Let $\Omega$ be a bounded smooth domain, $Lu = D_i \left( a^{ij} (x) D_ju \right)$, and two constants $\lambda, \Lambda > 0$. Suppose the coefficient $a$ is measurable, symmetric, and satisfies $$ a^{ij} \xi_i \xi_j \ge \lambda \vert{\xi} \vert^2 \quad \text{ and} \quad \sum_{i,j}^{} \vert{a^{ij}(x)}\vert \le \Lambda^2, $$ for all $x \in \Omega, \xi \in \mathbb{R}^n$. However, $a$ can be discontinuous and not belong to any $VMO$ or $BMO$ spaces.

Let $u \in W^{1,2}(\Omega)$ be a weak solution of $Lu = g$ for $g \in L^{q/2},~ q > n$. Denote by $\mathtt{data} = (\lambda,\Lambda,n,q)$. Then Theorem 8.15 in Gilbarg-Trudinger, Elliptic Partial Differential Equations of Second Order, says that $$ \Vert u \Vert_{L^{\infty}(\Omega)} \le C (\mathtt{data}) \left( \Vert u \Vert_{L^2(\Omega)} + \Vert g \Vert_{L^{q/2}(\Omega)} \right), $$ and Theorem 8.24 in the same book says that for any $\Omega' \subset \Omega$, $$ \Vert u \Vert_{C^{\alpha} \left( \Omega' \right)} \le K (\mathtt{data}, \text{dist}(\Omega',\Omega)) \left( \Vert u \Vert_{L^2(\Omega)} + \Vert g \Vert_{L^{q/2}(\Omega)}\right). $$

On page 214, after Theorem 8.37, the authors claim that solutions $w \in W^{1,2}_0(\Omega)$ of the eigenvalue problem $$ Lw + \sigma w = 0, $$ belong to $L^{\infty} (\Omega) \cap C^{\alpha}(\Omega)$, thanks to the above theorems 8.15 and 8.24.

My question: If $2 \le n \le 4$, then by Sobolev embedding, we have $w \in W^{1,2}_0 \hookrightarrow L^{q/2}$ for some $q > n$. Therefore, we can apply theorems 8.15 and 8.24. What about the case $n \ge 5$?

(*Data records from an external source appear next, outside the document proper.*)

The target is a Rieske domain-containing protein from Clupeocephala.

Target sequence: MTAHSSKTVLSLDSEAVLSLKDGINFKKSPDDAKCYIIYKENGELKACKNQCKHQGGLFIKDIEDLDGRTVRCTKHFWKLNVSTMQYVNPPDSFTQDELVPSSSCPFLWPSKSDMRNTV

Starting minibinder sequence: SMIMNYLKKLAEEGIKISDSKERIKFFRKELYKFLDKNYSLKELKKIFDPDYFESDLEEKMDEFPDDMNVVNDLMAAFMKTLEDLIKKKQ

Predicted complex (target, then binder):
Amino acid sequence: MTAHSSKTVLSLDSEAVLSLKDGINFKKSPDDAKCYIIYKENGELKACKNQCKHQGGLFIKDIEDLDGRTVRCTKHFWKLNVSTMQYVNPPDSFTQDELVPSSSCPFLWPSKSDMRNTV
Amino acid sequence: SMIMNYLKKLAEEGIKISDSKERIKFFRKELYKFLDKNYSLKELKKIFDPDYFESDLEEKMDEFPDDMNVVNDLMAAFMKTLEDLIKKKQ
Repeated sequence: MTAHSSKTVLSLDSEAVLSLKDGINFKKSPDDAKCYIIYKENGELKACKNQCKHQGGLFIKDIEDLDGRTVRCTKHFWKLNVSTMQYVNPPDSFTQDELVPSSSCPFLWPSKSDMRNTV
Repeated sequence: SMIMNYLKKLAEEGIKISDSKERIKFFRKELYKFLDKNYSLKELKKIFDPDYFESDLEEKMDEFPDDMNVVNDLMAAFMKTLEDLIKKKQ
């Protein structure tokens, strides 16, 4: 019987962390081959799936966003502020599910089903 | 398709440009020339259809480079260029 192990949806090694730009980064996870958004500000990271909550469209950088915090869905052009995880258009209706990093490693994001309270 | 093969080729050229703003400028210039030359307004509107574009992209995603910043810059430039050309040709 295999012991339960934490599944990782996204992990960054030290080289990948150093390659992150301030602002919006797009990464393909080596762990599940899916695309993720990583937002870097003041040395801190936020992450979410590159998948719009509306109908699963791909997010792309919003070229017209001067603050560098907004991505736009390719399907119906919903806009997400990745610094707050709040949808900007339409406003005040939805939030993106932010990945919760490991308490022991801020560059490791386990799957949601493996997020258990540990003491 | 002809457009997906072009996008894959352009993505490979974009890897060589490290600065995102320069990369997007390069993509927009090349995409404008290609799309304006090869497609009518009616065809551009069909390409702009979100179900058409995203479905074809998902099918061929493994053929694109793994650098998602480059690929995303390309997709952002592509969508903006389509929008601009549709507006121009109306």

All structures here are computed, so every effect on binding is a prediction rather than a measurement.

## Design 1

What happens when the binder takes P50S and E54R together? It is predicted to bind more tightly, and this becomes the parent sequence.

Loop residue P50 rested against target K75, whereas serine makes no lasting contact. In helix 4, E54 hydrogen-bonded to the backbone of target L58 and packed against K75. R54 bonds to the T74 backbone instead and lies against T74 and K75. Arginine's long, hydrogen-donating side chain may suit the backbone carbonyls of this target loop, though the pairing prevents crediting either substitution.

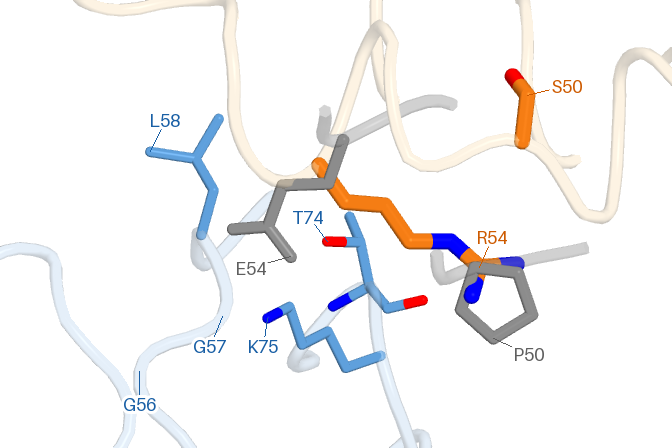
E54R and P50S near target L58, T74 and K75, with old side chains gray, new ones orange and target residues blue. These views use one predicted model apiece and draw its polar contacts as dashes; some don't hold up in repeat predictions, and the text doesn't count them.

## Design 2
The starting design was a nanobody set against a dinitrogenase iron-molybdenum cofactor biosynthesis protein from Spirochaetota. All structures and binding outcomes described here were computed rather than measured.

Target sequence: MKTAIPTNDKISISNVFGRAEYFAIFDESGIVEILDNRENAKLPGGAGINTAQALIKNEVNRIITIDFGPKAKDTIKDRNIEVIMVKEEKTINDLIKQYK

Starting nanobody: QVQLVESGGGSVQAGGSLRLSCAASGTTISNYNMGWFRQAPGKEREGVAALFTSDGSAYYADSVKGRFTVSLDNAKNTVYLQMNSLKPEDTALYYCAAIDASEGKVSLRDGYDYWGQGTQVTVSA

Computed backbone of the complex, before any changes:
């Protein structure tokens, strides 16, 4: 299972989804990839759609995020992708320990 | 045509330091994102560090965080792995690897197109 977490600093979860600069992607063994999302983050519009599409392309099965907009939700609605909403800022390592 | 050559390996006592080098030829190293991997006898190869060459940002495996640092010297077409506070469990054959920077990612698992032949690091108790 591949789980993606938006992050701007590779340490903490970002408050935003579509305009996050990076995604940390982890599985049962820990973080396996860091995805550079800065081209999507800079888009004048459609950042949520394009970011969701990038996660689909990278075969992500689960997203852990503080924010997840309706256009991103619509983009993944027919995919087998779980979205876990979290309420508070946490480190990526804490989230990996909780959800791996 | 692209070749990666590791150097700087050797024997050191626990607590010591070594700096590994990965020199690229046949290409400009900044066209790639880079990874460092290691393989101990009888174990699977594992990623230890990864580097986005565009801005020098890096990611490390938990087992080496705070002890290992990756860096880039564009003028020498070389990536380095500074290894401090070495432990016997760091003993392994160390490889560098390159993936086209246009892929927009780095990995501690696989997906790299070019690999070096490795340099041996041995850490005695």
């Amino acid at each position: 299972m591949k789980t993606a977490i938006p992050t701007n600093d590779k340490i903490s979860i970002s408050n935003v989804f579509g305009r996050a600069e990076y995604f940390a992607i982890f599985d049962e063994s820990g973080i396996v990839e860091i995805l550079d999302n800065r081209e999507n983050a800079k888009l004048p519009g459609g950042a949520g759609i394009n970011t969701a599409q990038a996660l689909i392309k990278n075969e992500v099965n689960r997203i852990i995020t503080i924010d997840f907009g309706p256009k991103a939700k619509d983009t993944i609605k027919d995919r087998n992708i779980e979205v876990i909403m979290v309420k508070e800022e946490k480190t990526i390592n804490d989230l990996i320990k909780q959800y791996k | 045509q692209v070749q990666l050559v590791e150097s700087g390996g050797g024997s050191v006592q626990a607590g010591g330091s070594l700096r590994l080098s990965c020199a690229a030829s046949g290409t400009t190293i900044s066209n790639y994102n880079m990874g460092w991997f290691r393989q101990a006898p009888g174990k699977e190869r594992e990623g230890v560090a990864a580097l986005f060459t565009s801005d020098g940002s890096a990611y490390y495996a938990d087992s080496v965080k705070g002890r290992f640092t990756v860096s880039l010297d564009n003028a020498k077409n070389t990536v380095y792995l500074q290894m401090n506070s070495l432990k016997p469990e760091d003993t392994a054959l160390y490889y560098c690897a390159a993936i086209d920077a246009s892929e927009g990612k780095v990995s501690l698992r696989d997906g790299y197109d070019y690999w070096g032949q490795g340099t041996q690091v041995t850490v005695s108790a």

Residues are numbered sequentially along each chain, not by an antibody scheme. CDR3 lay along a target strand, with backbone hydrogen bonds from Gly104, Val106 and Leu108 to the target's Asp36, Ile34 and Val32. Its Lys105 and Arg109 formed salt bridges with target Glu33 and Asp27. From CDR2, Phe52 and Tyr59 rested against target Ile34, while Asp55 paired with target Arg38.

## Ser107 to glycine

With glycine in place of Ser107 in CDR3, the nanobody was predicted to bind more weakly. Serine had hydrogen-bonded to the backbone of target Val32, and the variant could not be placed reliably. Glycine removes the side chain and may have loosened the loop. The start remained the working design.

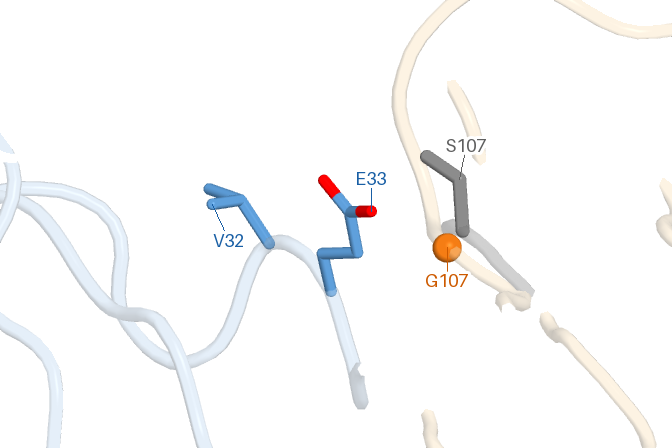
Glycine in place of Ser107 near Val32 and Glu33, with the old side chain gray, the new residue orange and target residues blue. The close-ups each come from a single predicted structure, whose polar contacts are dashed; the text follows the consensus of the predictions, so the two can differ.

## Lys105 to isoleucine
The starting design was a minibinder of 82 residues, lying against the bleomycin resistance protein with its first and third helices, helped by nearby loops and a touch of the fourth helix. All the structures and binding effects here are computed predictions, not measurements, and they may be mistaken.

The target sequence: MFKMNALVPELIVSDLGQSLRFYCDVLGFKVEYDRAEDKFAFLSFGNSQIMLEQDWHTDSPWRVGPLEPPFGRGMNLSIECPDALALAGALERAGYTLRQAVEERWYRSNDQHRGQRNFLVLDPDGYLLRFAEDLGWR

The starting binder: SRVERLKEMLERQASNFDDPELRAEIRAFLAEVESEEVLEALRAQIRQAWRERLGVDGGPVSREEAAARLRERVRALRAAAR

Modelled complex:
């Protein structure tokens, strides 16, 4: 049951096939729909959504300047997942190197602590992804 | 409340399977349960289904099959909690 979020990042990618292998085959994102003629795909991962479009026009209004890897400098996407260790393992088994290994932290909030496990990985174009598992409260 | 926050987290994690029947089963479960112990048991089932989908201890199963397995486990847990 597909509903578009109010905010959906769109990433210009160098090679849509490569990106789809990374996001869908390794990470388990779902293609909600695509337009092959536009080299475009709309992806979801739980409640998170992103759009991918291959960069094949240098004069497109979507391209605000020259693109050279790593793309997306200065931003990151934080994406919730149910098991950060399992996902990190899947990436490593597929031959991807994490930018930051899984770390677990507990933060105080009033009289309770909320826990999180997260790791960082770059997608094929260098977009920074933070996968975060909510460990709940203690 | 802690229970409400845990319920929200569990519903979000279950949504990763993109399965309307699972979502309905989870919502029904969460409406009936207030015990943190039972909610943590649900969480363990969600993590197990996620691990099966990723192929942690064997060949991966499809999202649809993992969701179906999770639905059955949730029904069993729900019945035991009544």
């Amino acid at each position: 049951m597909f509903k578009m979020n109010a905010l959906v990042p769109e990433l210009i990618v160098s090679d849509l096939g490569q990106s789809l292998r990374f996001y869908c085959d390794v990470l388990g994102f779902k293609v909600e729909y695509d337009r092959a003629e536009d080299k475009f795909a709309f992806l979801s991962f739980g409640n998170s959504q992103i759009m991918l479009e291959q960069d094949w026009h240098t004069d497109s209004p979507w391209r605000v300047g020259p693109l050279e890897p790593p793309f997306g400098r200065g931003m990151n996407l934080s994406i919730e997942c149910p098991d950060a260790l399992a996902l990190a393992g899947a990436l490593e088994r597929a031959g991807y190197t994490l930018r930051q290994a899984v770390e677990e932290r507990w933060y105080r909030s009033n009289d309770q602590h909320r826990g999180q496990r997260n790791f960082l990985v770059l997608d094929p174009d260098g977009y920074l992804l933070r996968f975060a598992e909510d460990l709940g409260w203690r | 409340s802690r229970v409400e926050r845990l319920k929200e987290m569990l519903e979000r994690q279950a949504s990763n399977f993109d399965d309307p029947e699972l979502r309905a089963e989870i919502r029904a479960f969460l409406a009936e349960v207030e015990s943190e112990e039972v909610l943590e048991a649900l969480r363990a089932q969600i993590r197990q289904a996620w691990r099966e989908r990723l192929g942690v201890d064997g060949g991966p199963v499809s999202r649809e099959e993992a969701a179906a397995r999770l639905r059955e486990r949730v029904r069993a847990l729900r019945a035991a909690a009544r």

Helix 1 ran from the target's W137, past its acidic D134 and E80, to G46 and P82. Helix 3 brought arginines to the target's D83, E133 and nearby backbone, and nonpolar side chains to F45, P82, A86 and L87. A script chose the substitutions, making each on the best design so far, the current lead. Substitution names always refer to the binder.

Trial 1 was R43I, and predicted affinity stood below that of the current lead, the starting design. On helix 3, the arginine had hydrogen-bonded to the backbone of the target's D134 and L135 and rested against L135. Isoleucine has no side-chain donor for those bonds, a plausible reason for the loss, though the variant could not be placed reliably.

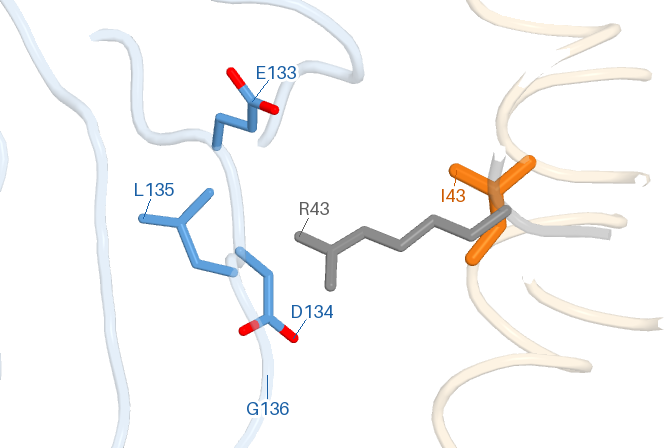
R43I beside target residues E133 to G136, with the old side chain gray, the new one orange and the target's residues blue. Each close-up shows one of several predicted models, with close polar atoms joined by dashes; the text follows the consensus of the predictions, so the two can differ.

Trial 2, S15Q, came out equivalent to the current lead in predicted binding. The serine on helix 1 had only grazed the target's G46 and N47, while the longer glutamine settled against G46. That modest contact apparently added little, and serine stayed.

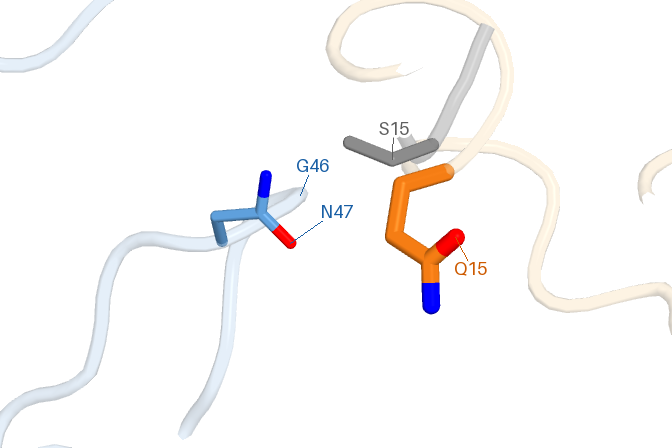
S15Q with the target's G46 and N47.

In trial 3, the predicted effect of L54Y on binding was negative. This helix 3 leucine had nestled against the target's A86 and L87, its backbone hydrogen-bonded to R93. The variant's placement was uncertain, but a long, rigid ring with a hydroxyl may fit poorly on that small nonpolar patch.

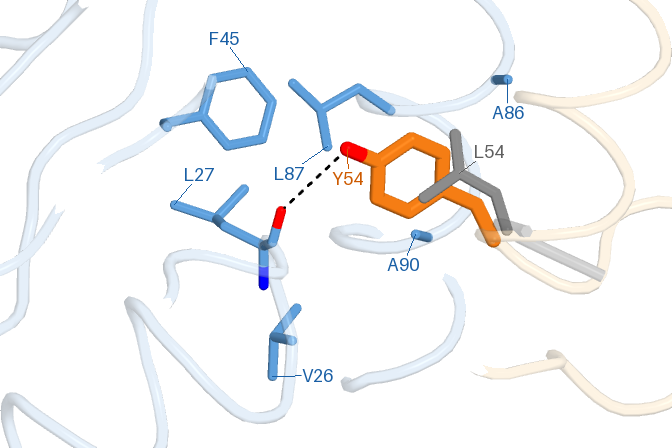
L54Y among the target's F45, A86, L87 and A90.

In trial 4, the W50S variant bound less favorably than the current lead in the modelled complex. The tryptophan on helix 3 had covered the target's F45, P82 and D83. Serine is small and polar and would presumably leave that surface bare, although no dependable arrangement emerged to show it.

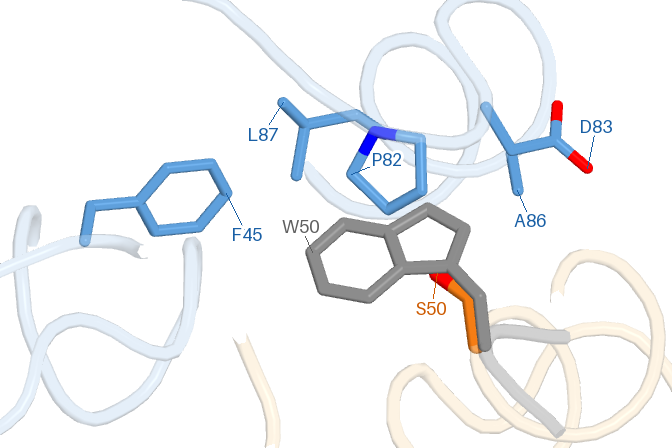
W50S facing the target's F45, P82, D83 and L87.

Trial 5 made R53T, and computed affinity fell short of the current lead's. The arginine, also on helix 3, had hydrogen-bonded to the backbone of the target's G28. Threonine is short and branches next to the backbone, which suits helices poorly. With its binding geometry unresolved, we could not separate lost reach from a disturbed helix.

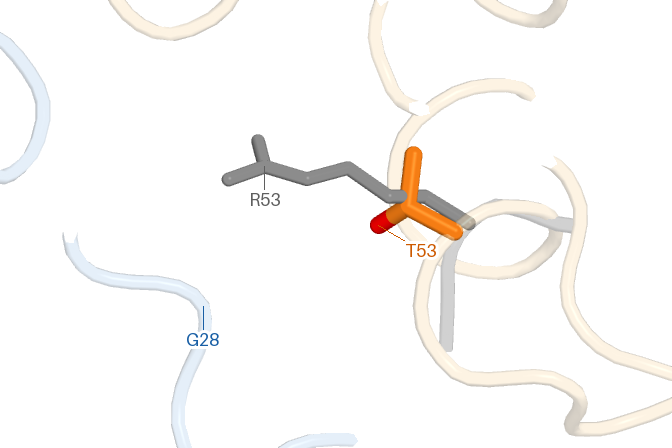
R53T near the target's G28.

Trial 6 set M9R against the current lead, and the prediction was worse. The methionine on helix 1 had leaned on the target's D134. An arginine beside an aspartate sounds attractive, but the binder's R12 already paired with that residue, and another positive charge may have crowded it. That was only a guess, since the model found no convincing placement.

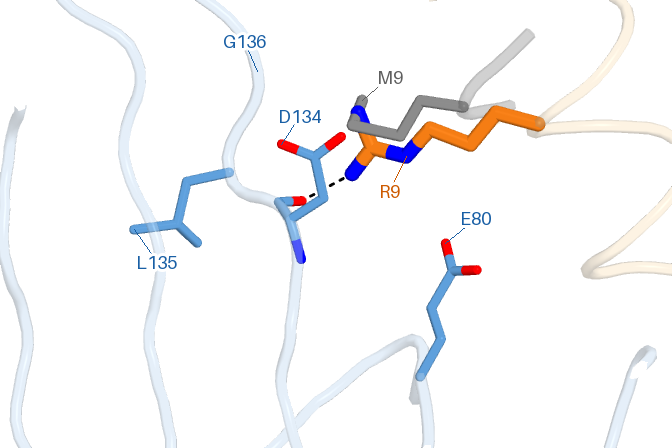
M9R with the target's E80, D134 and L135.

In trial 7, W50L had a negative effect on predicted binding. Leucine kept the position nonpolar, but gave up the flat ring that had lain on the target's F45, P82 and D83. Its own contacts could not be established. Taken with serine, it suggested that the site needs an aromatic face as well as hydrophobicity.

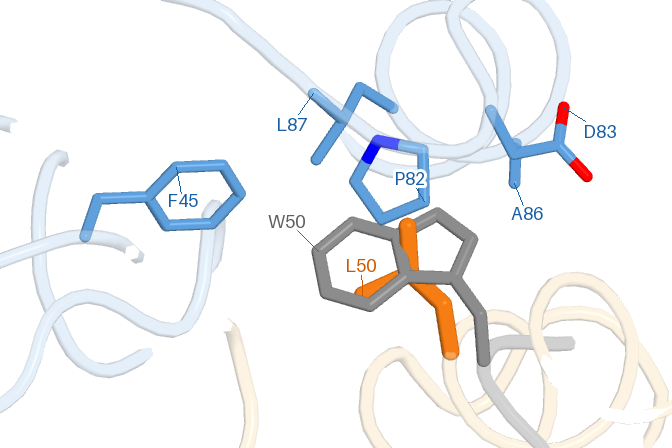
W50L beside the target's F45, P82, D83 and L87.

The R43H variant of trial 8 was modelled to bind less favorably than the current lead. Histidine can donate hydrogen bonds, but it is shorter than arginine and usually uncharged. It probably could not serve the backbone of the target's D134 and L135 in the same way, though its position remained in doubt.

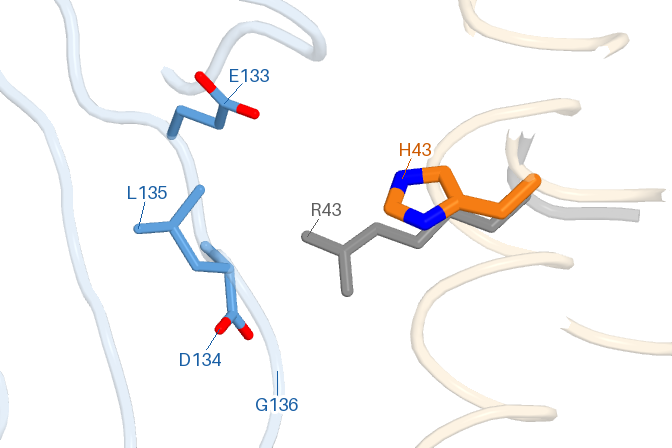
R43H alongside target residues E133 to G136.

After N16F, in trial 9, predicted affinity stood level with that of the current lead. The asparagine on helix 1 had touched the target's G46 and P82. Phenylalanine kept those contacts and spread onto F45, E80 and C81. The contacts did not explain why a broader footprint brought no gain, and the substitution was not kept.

Any insights or references are appreciated! Thank you.

Answer 1

I recommend Luigi Orsina's Lecture Notes. They are beautifully written, and page 24 you will read Stampacchia's approach, which is (in my view) more elegant than Moser iterations and gives you the result you need in a jiffy.

Answer 2

I'm sorry I ignore the condition of $a_{ij}$, but there is a Moser's iteration for $-\Delta u + V(x)u=0$. For instance, see Struwe's Variational Methods Appendix B lemma B.3. And I think this iteration doesn't need the continuous of $a$.

More precisely, integral the equation $Lu+cu=0$ by $u\min\{|u|^{2s}, M^2\}\in H_{0}^{1}(\Omega)$, then we have $$\int a^{ij}u_i u_j \min\{|u|^{2s}, M^2\} +\frac{s}{2}\int _{|u|^s\leq M} a^{ij} (|u|^2)_i (|u|^2)_j|u|^{2s-2}\leq c\int |u|^2\min\{|u|^{2s},M^2\}.$$ For $s$ small enough such that $u\in L^{2+2s}(\Omega)$ we have $$\int a^{ij}u_i u_j \min\{|u|^{2s}, M^2\} \text{ is bounded uniformly with} ~M.$$ Hence let $M\to \infty$, we have $$\int |D|u|^{s+1}|^2<\infty,$$ which means, by Sobolev embedding, $u\in L^{\frac{(2s+2)n}{n-2}}(\Omega)$. By iteration, you can obtain that $u\in L^{q}(\Omega)$ for all $q>1$.